• _Prompt_: Reproduce the entries shown below only from the line with "L55->I next to target I51." down to the line with "Q: Late in helix", keeping both end lines and copying each one exactly.

──────── Records provided

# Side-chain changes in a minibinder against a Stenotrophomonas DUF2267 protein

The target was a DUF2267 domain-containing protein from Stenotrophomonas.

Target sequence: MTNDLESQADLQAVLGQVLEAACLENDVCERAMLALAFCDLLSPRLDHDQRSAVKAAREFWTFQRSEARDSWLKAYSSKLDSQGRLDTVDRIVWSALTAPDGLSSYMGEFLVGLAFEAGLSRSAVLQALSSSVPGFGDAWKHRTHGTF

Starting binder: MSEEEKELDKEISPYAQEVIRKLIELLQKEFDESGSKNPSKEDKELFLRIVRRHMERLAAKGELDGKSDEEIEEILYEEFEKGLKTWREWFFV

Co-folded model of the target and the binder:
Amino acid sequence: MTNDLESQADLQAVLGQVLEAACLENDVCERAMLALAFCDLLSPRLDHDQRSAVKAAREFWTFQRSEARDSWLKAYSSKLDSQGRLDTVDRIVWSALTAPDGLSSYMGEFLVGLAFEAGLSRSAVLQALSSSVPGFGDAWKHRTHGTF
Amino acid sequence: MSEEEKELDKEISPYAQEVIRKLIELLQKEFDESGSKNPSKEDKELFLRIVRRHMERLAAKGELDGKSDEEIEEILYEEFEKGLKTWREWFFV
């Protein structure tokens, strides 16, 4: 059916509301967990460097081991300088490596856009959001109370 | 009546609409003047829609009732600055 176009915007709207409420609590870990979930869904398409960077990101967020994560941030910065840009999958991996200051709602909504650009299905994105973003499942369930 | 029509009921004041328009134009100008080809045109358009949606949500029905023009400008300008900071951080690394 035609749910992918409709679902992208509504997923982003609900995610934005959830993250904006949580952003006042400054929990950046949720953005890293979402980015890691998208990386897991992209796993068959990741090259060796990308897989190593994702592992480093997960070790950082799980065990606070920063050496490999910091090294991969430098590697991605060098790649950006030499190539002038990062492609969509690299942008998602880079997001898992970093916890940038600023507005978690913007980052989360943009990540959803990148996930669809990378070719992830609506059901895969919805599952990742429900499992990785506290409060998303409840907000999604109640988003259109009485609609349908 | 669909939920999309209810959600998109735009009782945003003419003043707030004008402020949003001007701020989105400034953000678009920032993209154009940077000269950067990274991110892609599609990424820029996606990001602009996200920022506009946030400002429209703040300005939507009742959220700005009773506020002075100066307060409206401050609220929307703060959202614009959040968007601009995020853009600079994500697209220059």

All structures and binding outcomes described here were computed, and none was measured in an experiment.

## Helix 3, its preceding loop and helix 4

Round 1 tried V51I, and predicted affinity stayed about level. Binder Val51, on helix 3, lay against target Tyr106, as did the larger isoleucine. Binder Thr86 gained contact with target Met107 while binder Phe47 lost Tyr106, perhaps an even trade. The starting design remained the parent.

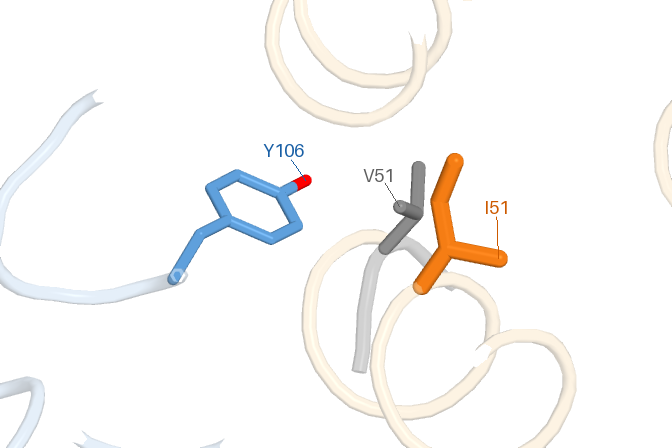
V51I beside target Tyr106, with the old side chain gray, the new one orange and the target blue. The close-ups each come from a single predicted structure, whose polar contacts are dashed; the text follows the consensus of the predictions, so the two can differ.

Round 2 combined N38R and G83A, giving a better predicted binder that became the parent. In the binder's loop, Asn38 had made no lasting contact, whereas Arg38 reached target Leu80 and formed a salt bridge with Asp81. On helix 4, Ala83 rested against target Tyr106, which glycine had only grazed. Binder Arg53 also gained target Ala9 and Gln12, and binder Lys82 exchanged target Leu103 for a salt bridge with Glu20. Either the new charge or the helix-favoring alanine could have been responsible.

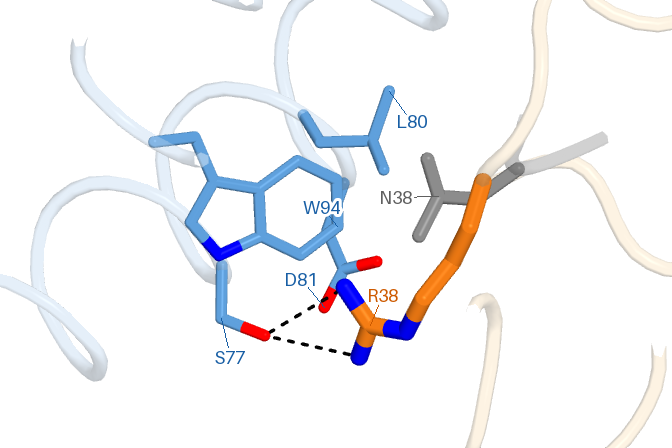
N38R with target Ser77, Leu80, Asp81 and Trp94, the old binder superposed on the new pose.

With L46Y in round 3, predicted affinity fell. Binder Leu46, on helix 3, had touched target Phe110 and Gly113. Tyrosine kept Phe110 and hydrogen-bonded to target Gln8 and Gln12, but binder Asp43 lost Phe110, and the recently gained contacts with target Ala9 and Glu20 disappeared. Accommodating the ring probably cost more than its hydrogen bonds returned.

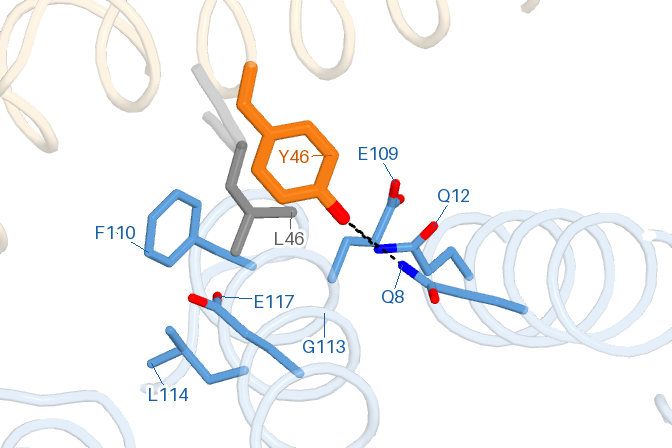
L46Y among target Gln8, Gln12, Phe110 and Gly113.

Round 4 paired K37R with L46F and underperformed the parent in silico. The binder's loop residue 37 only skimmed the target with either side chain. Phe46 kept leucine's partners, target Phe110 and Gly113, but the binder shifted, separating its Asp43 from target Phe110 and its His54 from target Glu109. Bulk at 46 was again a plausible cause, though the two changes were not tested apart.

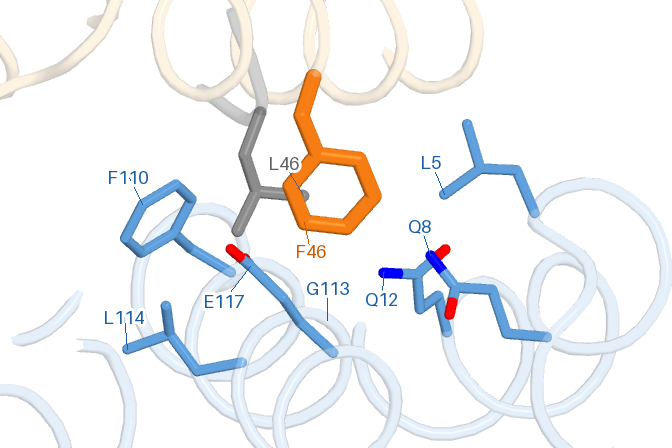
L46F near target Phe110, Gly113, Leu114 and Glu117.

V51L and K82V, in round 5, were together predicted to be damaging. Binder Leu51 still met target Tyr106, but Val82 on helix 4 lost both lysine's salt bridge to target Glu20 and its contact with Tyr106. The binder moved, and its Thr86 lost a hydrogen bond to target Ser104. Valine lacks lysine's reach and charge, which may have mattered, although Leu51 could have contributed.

────────────────
──────── Records provided

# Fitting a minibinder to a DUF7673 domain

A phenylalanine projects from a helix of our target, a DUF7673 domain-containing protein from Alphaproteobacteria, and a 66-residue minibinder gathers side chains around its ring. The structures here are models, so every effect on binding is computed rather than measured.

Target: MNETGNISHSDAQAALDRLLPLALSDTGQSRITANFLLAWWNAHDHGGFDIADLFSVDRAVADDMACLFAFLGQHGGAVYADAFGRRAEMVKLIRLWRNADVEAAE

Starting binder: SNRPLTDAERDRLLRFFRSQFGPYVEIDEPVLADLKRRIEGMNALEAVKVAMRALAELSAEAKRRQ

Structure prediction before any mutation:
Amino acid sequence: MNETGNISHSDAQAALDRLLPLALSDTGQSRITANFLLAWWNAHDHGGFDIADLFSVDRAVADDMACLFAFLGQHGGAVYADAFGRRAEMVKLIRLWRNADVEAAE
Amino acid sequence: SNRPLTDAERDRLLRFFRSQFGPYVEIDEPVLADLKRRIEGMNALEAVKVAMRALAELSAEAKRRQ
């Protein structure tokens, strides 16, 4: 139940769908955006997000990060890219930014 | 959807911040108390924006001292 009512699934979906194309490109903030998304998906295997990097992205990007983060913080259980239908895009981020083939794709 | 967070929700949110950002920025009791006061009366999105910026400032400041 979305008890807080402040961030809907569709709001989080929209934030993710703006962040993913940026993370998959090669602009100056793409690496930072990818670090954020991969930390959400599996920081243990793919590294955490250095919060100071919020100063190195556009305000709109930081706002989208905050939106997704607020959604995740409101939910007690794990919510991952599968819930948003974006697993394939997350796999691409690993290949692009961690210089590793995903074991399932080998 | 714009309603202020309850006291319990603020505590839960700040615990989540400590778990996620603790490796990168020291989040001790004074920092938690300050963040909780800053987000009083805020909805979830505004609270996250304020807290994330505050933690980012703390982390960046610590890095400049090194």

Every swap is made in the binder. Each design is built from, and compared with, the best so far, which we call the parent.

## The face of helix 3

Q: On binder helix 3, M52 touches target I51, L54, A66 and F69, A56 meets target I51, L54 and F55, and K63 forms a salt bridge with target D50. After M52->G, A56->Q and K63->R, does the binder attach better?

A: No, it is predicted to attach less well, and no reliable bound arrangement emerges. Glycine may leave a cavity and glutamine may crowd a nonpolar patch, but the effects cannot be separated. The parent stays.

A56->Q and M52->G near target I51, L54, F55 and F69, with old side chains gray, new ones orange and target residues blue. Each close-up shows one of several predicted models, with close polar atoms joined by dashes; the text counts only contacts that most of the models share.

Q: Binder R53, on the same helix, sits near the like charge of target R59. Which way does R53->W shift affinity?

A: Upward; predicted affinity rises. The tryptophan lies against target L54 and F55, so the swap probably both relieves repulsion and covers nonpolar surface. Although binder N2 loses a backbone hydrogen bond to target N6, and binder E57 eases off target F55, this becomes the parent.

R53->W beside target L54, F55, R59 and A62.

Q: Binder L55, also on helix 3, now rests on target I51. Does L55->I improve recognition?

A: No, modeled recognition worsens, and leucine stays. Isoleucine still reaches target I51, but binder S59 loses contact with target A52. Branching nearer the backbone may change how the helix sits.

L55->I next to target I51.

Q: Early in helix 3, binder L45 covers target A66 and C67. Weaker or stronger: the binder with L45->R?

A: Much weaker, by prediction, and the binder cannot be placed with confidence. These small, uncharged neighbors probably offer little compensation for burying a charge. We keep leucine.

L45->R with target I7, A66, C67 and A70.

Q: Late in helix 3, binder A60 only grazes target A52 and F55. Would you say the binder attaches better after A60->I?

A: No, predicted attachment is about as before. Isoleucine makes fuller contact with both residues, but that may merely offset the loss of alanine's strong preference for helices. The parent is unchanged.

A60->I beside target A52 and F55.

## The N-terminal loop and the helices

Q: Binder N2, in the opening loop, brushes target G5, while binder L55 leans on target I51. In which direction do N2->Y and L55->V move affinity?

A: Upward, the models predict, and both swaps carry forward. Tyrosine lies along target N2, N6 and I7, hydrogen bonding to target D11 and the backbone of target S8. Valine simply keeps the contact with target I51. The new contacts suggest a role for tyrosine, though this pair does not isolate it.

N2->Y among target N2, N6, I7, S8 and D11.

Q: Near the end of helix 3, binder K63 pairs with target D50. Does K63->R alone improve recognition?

────────────────

• _Task solution_:
L55->I next to target I51.

Q: Early in helix 3, binder L45 covers target A66 and C67. Weaker or stronger: the binder with L45->R?

A: Much weaker, by prediction, and the binder cannot be placed with confidence. These small, uncharged neighbors probably offer little compensation for burying a charge. We keep leucine.

L45->R with target I7, A66, C67 and A70.

Q: Late in helix 3, binder A60 only grazes target A52 and F55. Would you say the binder attaches better after A60->I?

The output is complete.